La mitad del agua

Los pobladores de Seibabo, en el macizo montañoso trinitario, parecen no estar al tanto de la división político-administrativa que a fuerza de varias décadas ya no luce tan nueva. Cruzan una y otra vez el río que marca la frontera entre Villa Clara y Sancti Spíritus con la naturalidad del Escambray mismo, sin resabios ni mezquindades provincianas, como si el lomerío entero perteneciese a Las Villas de antaño.

Jamás se detienen a contar los pasos que dan sobre la raya roja, esa suerte de línea definitiva que los cartógrafos dibujaron sobre el carmelita de los mapas sin inmutarse por las familias que quedaron dispersas a ambos lados.

Han aprendido entonces los serranos a convivir en los límites y a transgredirlos desde que en 1976 el macizo de Guamuhaya quedara repartido entre las tres provincias centrales y cada una de ellas ejerciera jurisdicción sobre sus dominios. Acostumbrados al monte que poco entiende de bordes y esquematismos, los lugareños no padecen de tales disyuntivas geográficas.

El camino que enlaza El Algarrobo con el territorio villaclareño de Güinía de Miranda atestigua las idas y venidas de los montañeses. A despecho del cartel desvencijado que recalca el “hasta aquí”, los campesinos de la zona cruzan el puente sobre el río divisorio: del lado allá, Villa Clara con sus cauces vertiendo a la costa norte; en esta ribera del Seibabo, Sancti Spíritus monopolizando varias de las cumbres más altas de todo el Escambray.

Tras el proverbial jarro mañanero de café, no pocos habitantes de El Algarrobo enfilan sus pasos hacia las instalaciones del campismo Río Seibabo, en la parte manicaragüense del macizo, donde trabajan desde hace años. Ya perdieron la cuenta de las muchas veces que se han dado cruce con quienes transitan la misma ruta en sentido opuesto, rumbo al territorio trinitario para sumarse a la recogida del grano que no repara en la procedencia de los brazos, siempre que vengan a cultivar.

El camino intramontano serpentea por entre los vericuetos de la enrevesada topografía. Sin embargo, no sólo el paso de mulos, carretas y tractores ha desmejorado el escaso asfalto: la dejadez también ha hecho mella en la vía que muy de vez en cuando recibe el aliciente de un pasa’o de mano. Como dijeran los vecinos: “de Pascuas a San Juan”.

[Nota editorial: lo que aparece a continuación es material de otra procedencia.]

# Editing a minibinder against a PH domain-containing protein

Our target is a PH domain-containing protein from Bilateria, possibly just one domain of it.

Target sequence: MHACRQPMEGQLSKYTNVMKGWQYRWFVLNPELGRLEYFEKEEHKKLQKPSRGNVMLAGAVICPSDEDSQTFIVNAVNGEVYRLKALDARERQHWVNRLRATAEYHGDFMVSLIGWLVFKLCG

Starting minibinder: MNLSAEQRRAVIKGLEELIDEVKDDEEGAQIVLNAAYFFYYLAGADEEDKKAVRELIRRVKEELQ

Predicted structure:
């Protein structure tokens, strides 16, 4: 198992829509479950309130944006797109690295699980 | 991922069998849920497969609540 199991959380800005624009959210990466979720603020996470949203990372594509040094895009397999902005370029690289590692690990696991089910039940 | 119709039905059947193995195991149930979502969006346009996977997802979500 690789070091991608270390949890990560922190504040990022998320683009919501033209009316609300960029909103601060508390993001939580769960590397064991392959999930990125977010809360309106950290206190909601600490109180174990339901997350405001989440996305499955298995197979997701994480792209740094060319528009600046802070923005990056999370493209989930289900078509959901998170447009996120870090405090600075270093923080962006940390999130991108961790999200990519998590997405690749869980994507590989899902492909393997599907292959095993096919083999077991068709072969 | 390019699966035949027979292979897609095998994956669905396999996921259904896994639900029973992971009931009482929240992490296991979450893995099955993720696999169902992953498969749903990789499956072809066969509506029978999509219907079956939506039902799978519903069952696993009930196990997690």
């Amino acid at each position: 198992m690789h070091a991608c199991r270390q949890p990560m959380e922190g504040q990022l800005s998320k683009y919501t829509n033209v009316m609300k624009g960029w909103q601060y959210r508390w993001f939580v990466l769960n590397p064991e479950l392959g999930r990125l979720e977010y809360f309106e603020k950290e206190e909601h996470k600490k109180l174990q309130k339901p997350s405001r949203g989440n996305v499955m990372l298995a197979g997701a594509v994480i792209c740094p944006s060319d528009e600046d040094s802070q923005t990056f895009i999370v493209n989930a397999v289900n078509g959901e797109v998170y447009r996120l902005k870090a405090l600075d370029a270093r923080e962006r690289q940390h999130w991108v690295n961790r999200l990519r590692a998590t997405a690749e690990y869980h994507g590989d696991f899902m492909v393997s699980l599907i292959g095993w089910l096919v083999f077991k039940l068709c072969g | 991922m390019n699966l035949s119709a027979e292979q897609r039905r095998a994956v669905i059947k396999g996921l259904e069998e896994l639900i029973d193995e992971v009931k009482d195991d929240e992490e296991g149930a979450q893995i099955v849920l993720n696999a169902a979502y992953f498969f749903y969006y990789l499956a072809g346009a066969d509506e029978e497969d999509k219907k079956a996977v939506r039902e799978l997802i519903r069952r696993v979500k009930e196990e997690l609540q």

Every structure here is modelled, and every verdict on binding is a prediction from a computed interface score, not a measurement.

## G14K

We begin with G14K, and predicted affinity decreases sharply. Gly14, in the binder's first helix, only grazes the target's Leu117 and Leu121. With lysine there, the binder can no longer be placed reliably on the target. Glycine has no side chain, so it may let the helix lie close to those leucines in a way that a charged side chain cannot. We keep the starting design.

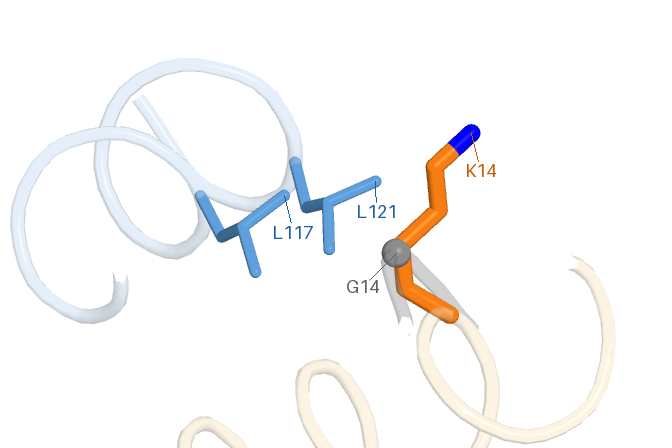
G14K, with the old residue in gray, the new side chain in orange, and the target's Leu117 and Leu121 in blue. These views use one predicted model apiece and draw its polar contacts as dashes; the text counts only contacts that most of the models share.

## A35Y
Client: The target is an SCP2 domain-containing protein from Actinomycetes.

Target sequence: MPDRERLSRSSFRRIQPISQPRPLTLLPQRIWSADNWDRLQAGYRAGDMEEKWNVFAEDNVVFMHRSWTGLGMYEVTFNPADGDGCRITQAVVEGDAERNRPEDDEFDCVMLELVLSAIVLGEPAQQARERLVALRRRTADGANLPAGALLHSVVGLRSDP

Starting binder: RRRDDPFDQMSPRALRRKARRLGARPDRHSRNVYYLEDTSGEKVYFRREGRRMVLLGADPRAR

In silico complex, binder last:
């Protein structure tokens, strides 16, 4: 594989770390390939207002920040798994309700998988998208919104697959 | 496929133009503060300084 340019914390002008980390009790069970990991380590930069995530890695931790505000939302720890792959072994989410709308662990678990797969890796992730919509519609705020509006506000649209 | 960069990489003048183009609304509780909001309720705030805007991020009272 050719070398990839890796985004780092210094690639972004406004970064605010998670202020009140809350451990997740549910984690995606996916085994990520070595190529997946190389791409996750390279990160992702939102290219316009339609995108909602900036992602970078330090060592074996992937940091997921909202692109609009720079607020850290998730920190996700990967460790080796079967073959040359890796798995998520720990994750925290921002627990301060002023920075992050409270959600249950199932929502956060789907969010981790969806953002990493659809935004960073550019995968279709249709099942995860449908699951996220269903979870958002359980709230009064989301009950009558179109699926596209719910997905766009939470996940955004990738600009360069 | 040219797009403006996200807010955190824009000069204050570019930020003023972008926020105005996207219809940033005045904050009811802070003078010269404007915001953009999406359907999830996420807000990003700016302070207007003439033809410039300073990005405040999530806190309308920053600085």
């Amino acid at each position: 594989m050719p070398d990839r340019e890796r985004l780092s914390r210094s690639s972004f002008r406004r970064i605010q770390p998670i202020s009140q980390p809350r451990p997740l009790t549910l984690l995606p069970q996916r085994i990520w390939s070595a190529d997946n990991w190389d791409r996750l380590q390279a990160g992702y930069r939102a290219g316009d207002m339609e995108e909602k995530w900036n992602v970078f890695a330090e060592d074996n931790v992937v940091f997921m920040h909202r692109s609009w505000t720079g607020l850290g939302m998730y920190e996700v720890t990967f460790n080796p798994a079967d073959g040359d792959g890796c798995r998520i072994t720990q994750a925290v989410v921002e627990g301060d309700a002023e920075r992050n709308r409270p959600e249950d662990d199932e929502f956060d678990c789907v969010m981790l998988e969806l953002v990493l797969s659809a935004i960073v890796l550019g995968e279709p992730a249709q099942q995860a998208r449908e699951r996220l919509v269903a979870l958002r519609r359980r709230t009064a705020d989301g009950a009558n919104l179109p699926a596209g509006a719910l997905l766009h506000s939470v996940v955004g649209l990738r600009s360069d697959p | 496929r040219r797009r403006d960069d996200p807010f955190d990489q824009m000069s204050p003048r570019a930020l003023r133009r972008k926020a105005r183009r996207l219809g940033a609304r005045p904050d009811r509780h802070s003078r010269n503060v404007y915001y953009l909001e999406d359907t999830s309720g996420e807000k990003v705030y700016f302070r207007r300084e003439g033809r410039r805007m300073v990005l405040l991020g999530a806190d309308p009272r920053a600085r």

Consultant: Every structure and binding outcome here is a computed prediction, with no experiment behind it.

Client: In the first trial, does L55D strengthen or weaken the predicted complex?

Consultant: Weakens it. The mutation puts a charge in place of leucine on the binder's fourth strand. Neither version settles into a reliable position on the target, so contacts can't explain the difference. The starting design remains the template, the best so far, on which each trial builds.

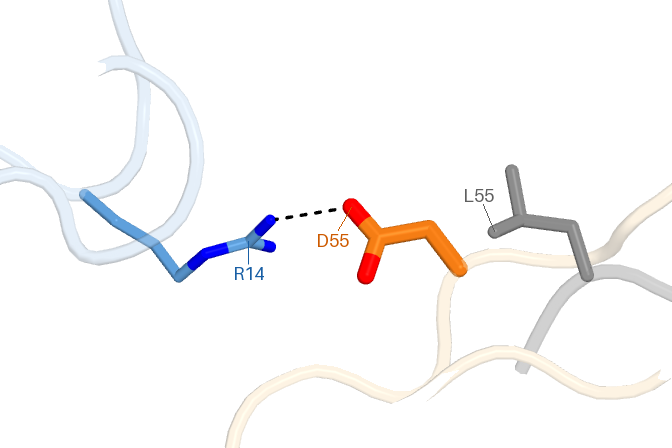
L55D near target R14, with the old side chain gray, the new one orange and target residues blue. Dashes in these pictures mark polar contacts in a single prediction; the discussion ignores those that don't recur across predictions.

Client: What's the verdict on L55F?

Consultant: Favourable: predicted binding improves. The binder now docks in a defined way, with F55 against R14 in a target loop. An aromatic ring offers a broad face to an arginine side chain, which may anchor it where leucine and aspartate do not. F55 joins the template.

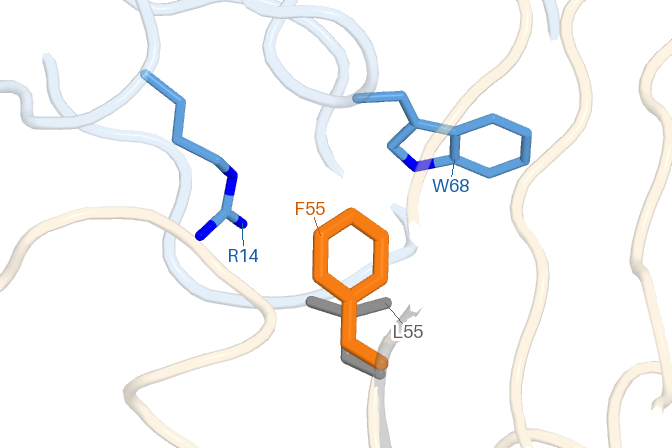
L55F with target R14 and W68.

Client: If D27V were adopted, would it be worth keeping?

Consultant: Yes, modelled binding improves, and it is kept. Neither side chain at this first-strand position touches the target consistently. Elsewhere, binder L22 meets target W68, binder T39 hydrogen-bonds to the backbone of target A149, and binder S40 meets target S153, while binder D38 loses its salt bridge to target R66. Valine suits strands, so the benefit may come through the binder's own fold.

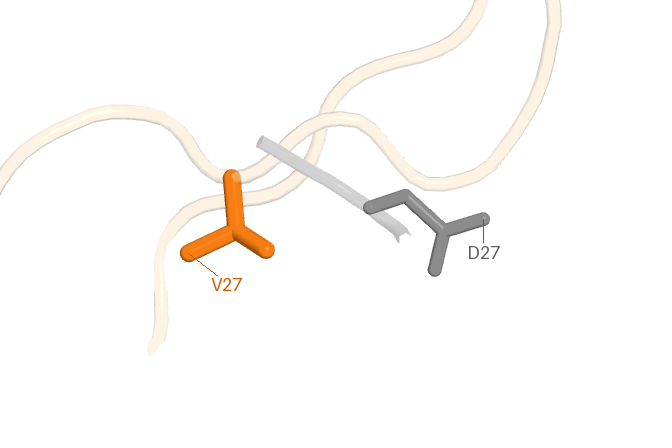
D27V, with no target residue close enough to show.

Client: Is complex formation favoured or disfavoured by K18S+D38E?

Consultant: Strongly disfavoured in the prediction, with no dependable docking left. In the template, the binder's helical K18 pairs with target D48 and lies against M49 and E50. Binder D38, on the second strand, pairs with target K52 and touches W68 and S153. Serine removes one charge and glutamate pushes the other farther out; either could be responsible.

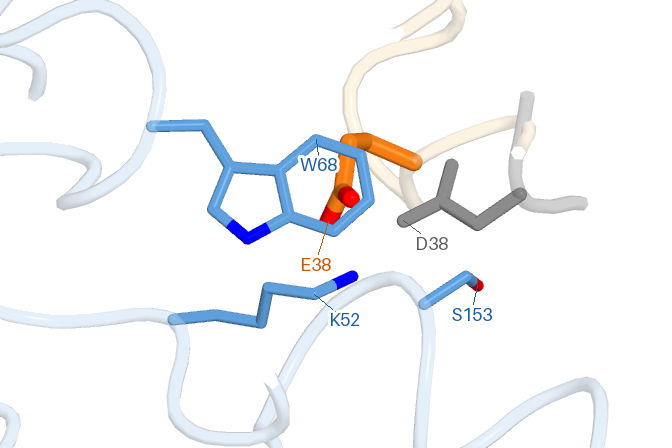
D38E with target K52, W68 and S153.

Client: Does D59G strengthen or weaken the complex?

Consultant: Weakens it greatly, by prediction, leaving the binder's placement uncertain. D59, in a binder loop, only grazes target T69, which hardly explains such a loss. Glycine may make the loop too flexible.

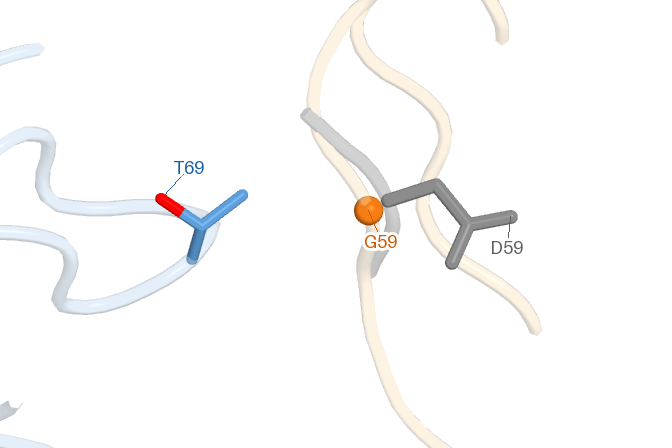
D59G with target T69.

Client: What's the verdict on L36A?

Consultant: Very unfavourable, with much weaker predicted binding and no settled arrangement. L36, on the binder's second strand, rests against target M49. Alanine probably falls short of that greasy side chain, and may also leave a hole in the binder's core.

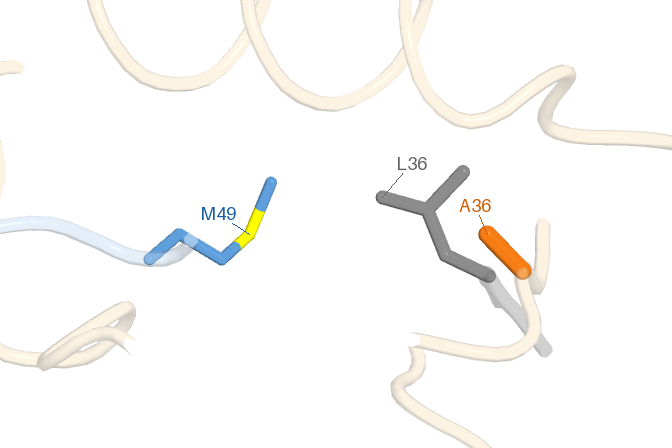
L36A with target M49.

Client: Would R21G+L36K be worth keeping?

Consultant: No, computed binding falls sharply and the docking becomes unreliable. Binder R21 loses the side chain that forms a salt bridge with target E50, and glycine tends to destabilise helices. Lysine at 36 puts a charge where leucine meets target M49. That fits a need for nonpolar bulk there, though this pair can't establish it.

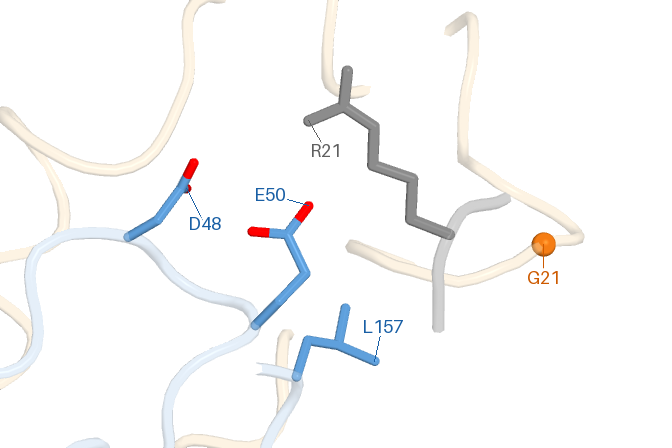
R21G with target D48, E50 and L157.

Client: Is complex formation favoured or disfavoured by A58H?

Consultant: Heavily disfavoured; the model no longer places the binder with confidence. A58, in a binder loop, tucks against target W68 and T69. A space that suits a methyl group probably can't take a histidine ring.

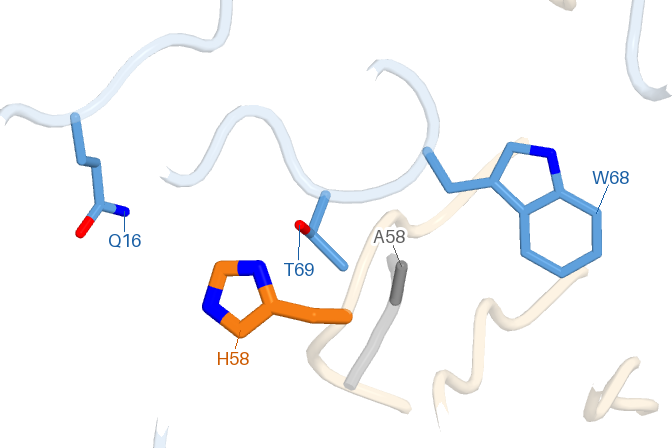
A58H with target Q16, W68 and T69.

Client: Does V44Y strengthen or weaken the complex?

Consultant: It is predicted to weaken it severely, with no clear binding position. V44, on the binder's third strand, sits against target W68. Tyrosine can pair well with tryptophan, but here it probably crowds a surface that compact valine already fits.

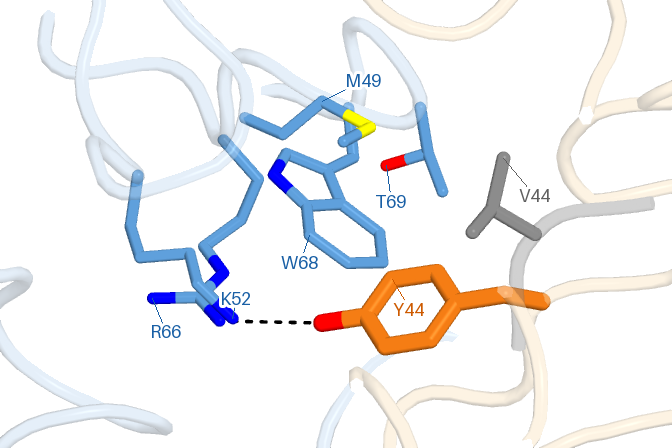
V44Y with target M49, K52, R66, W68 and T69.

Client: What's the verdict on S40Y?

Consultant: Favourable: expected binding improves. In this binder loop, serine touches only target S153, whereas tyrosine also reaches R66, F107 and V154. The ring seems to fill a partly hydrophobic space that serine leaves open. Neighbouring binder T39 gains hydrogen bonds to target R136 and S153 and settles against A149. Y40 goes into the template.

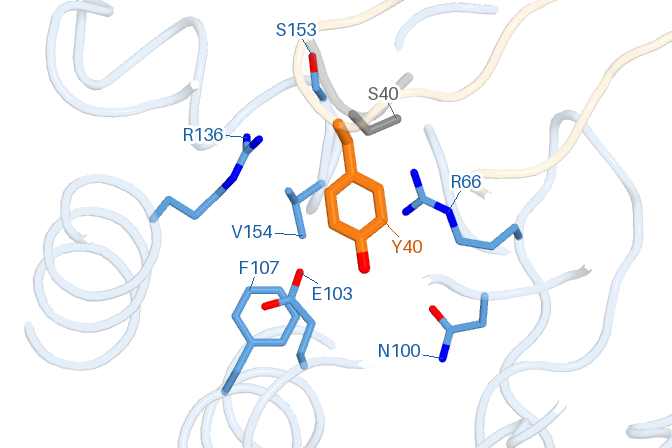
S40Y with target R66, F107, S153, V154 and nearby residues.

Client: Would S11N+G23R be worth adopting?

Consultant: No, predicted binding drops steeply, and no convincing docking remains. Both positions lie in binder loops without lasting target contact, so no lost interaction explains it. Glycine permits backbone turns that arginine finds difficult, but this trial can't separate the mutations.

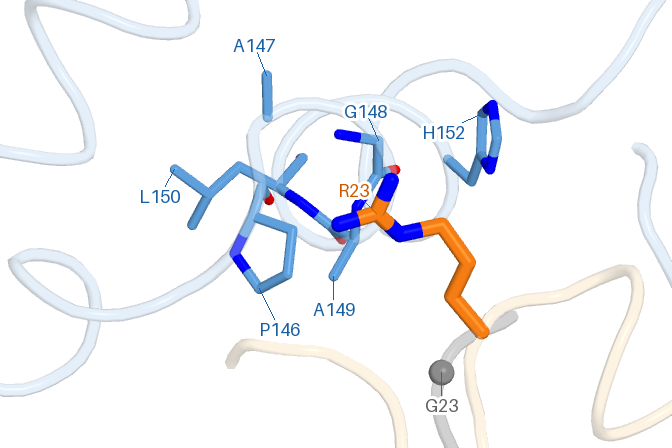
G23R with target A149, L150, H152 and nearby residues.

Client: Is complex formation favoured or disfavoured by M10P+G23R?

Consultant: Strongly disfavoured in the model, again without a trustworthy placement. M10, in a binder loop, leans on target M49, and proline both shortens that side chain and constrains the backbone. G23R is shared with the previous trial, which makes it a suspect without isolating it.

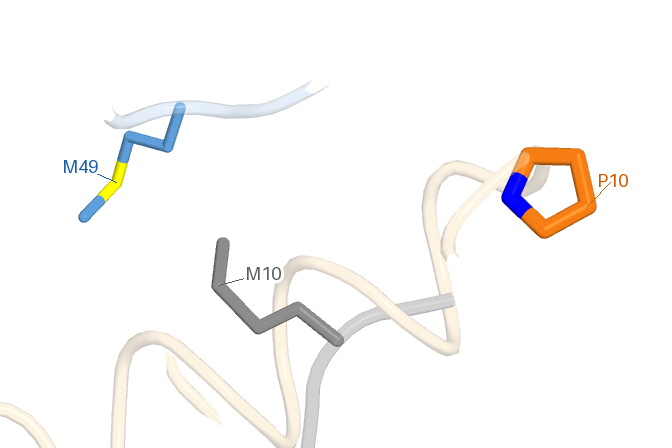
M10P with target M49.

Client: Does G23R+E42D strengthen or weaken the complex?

Hasta el puente ha precisado urgentes acicates. Las crecidas del Seibabo a raíz de los meteoros le desgarraron un segmento y desde entonces andan los serranos mirándolo de soslayo, con la desconfianza a flor de piel.

Más allá de los aires urbanos que intentan etiquetarlo todo, deslindar hasta la última piedra, los habitantes de Seibabo se saben dueños de los alrededores, sin reparar en tantos gentilicios. Y es que, al decir de un campesino que pasa con el saco al hombro, “para subir y bajar una loma no hay que estar pensándolo demasiado ni dándole muchas vueltas; esta zona es una sola”.

¿Y el río?, pregunto, en un intento por arrebatarle indicios de regionalismo.

“Pues el río sí que es de nosotros… Y si no lo fuera, nos vendría tocando, al menos, la mitad del agua”.